**WHAT THE EXERCISE ASKS**: From the line bearing "Binder L75W and" down to the final line of the records below, give every line again exactly and add nothing.

**Dataset items**:
───
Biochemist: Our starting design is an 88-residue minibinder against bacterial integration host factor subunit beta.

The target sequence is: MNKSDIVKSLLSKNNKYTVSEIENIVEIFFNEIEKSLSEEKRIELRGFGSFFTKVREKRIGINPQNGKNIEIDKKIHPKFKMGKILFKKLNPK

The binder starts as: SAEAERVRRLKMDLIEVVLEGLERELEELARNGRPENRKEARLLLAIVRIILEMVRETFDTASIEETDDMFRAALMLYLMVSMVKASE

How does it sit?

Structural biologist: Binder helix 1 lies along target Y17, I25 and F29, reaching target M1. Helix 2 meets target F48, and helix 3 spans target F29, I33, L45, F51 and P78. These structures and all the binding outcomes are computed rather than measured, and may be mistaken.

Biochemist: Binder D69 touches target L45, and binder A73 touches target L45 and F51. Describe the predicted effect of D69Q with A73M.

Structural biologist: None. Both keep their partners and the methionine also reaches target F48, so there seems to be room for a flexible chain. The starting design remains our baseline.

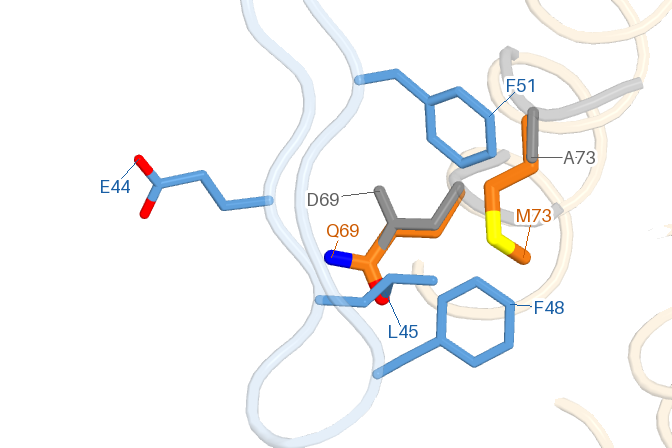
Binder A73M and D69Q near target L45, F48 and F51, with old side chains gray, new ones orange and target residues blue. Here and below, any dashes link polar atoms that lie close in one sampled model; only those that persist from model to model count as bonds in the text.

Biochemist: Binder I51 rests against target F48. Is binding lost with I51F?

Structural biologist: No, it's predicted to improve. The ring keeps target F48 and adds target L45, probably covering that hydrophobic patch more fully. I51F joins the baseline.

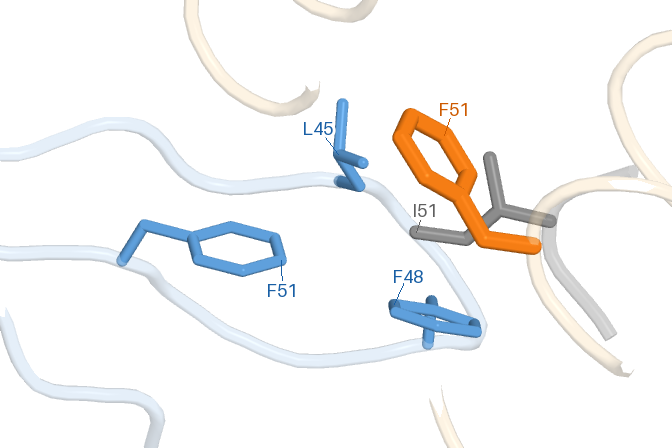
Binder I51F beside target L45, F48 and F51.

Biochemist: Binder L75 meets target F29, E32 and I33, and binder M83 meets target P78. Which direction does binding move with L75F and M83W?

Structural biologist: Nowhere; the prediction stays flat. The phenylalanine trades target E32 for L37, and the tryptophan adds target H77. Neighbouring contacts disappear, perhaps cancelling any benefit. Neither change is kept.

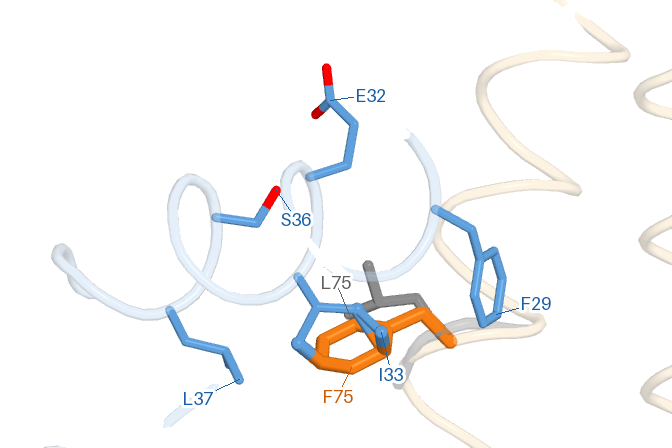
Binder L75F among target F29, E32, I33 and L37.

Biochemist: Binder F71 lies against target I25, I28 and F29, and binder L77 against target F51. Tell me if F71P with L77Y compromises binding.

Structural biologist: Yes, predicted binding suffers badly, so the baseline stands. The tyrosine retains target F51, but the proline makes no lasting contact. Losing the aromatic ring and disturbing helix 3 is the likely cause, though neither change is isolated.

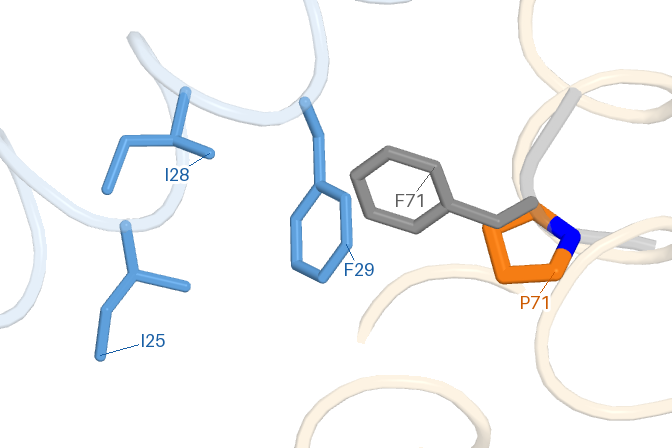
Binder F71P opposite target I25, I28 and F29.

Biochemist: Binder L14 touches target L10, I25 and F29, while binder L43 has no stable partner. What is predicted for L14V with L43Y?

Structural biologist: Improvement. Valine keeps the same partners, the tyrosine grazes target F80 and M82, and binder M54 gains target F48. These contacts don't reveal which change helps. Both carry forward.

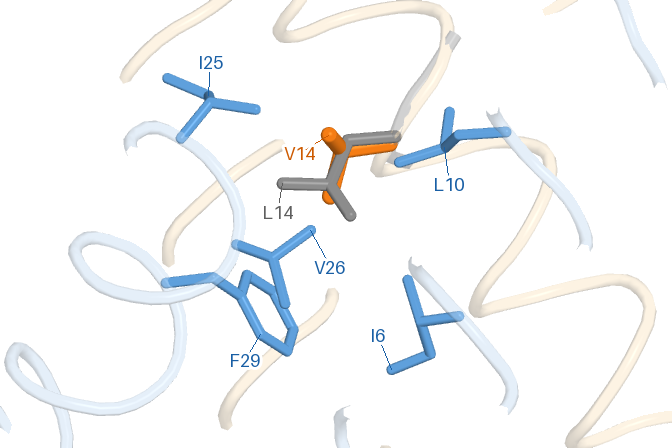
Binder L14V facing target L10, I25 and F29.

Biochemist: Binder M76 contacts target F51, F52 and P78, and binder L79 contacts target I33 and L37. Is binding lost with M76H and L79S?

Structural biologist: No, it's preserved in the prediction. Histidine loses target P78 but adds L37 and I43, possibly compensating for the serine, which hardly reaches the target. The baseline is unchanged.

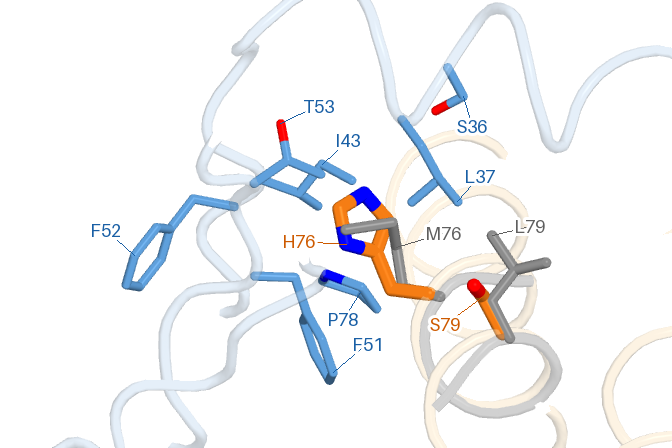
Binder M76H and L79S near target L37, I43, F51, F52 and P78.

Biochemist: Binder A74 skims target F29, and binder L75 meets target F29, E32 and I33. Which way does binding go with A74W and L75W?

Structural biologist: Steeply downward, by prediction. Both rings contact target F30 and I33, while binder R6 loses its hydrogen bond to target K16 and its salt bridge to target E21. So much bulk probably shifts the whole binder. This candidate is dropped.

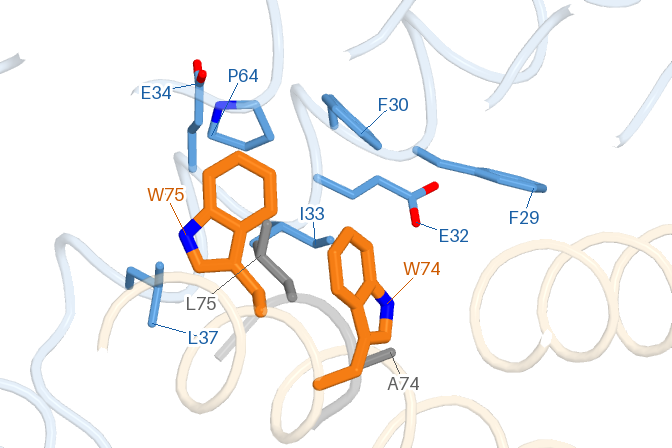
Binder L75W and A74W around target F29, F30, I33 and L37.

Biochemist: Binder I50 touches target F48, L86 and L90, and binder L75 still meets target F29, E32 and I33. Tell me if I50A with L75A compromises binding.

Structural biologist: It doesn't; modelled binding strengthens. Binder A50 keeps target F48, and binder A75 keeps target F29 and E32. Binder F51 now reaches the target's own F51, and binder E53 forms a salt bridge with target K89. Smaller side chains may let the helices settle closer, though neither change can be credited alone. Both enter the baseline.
───
**TASK RESULT**:
Binder L75W and A74W around target F29, F30, I33 and L37.

Biochemist: Binder I50 touches target F48, L86 and L90, and binder L75 still meets target F29, E32 and I33. Tell me if I50A with L75A compromises binding.

Structural biologist: It doesn't; modelled binding strengthens. Binder A50 keeps target F48, and binder A75 keeps target F29 and E32. Binder F51 now reaches the target's own F51, and binder E53 forms a salt bridge with target K89. Smaller side chains may let the helices settle closer, though neither change can be credited alone. Both enter the baseline.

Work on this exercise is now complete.